◆ **Requirement**
Report every line in the records below that holds the word "predicted".

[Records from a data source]
-------------------------

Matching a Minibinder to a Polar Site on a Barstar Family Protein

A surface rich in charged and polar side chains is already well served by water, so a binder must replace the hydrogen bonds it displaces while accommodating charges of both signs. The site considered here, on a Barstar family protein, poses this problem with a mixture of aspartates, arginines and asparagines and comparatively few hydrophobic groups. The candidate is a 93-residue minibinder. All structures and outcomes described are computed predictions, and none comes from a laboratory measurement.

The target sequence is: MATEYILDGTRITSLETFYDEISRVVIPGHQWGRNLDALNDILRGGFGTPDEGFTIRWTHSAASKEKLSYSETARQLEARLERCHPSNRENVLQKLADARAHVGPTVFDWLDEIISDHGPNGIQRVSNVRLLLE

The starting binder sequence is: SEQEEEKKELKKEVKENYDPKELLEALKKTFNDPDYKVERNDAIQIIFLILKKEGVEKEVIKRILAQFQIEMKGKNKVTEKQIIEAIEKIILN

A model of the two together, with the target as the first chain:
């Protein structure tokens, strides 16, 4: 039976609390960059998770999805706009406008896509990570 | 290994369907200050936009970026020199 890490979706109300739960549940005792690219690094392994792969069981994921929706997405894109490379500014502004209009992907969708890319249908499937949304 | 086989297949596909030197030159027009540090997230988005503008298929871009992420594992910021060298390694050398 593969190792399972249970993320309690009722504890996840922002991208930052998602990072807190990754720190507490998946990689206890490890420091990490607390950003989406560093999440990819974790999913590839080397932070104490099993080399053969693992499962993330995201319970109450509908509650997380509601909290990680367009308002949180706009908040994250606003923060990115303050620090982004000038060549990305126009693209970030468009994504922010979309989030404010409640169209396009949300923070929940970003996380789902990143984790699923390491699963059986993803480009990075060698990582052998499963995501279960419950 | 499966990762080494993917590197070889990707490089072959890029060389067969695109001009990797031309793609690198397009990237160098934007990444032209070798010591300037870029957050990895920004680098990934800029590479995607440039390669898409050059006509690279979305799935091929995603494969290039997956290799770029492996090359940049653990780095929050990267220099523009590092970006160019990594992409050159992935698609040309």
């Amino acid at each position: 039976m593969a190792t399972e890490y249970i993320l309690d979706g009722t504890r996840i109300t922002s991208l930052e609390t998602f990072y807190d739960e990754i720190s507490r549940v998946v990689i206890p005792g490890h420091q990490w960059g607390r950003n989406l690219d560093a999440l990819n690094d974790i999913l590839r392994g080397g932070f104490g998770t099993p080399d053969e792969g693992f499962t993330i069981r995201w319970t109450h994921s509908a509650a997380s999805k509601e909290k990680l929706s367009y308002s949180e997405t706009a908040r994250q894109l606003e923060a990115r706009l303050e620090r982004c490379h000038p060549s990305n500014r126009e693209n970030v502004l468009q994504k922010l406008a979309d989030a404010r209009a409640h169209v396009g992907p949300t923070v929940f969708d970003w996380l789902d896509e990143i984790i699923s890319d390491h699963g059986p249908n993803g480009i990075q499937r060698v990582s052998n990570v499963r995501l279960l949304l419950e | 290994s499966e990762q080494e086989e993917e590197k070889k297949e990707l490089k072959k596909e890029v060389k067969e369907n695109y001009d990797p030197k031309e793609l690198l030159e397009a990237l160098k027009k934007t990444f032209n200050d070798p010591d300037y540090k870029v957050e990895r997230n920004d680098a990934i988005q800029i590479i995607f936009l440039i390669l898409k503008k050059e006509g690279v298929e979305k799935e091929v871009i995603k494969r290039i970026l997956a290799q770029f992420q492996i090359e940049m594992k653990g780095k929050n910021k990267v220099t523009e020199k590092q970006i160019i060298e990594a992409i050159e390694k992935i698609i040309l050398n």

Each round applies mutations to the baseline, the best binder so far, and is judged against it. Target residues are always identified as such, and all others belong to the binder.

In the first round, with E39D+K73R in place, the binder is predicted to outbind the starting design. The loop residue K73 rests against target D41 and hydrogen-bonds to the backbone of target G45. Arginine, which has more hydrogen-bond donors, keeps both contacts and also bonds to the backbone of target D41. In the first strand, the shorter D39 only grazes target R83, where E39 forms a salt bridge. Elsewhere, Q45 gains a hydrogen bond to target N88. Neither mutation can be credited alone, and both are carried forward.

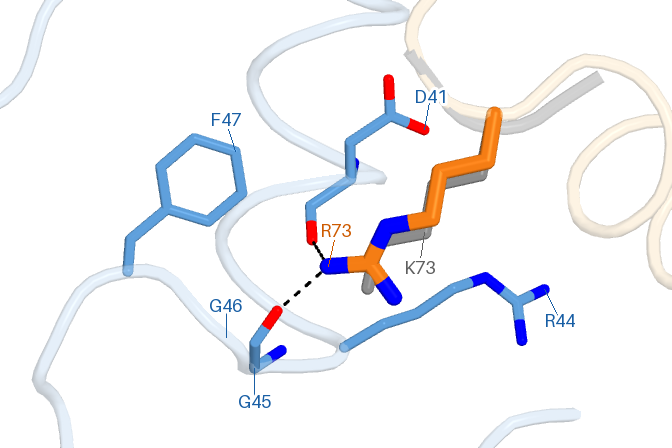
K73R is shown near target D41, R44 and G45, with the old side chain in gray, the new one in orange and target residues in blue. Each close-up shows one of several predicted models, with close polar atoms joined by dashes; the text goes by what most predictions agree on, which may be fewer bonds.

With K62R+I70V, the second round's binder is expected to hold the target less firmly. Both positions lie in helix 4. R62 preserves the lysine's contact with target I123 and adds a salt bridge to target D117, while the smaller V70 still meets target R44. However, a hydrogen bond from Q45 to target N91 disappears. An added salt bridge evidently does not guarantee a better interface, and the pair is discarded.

-------------------------

◆ **Your response**
In the first round, with E39D+K73R in place, the binder is predicted to outbind the starting design. The loop residue K73 rests against target D41 and hydrogen-bonds to the backbone of target G45. Arginine, which has more hydrogen-bond donors, keeps both contacts and also bonds to the backbone of target D41. In the first strand, the shorter D39 only grazes target R83, where E39 forms a salt bridge. Elsewhere, Q45 gains a hydrogen bond to target N88. Neither mutation can be credited alone, and both are carried forward.
K73R is shown near target D41, R44 and G45, with the old side chain in gray, the new one in orange and target residues in blue. Each close-up shows one of several predicted models, with close polar atoms joined by dashes; the text goes by what most predictions agree on, which may be fewer bonds.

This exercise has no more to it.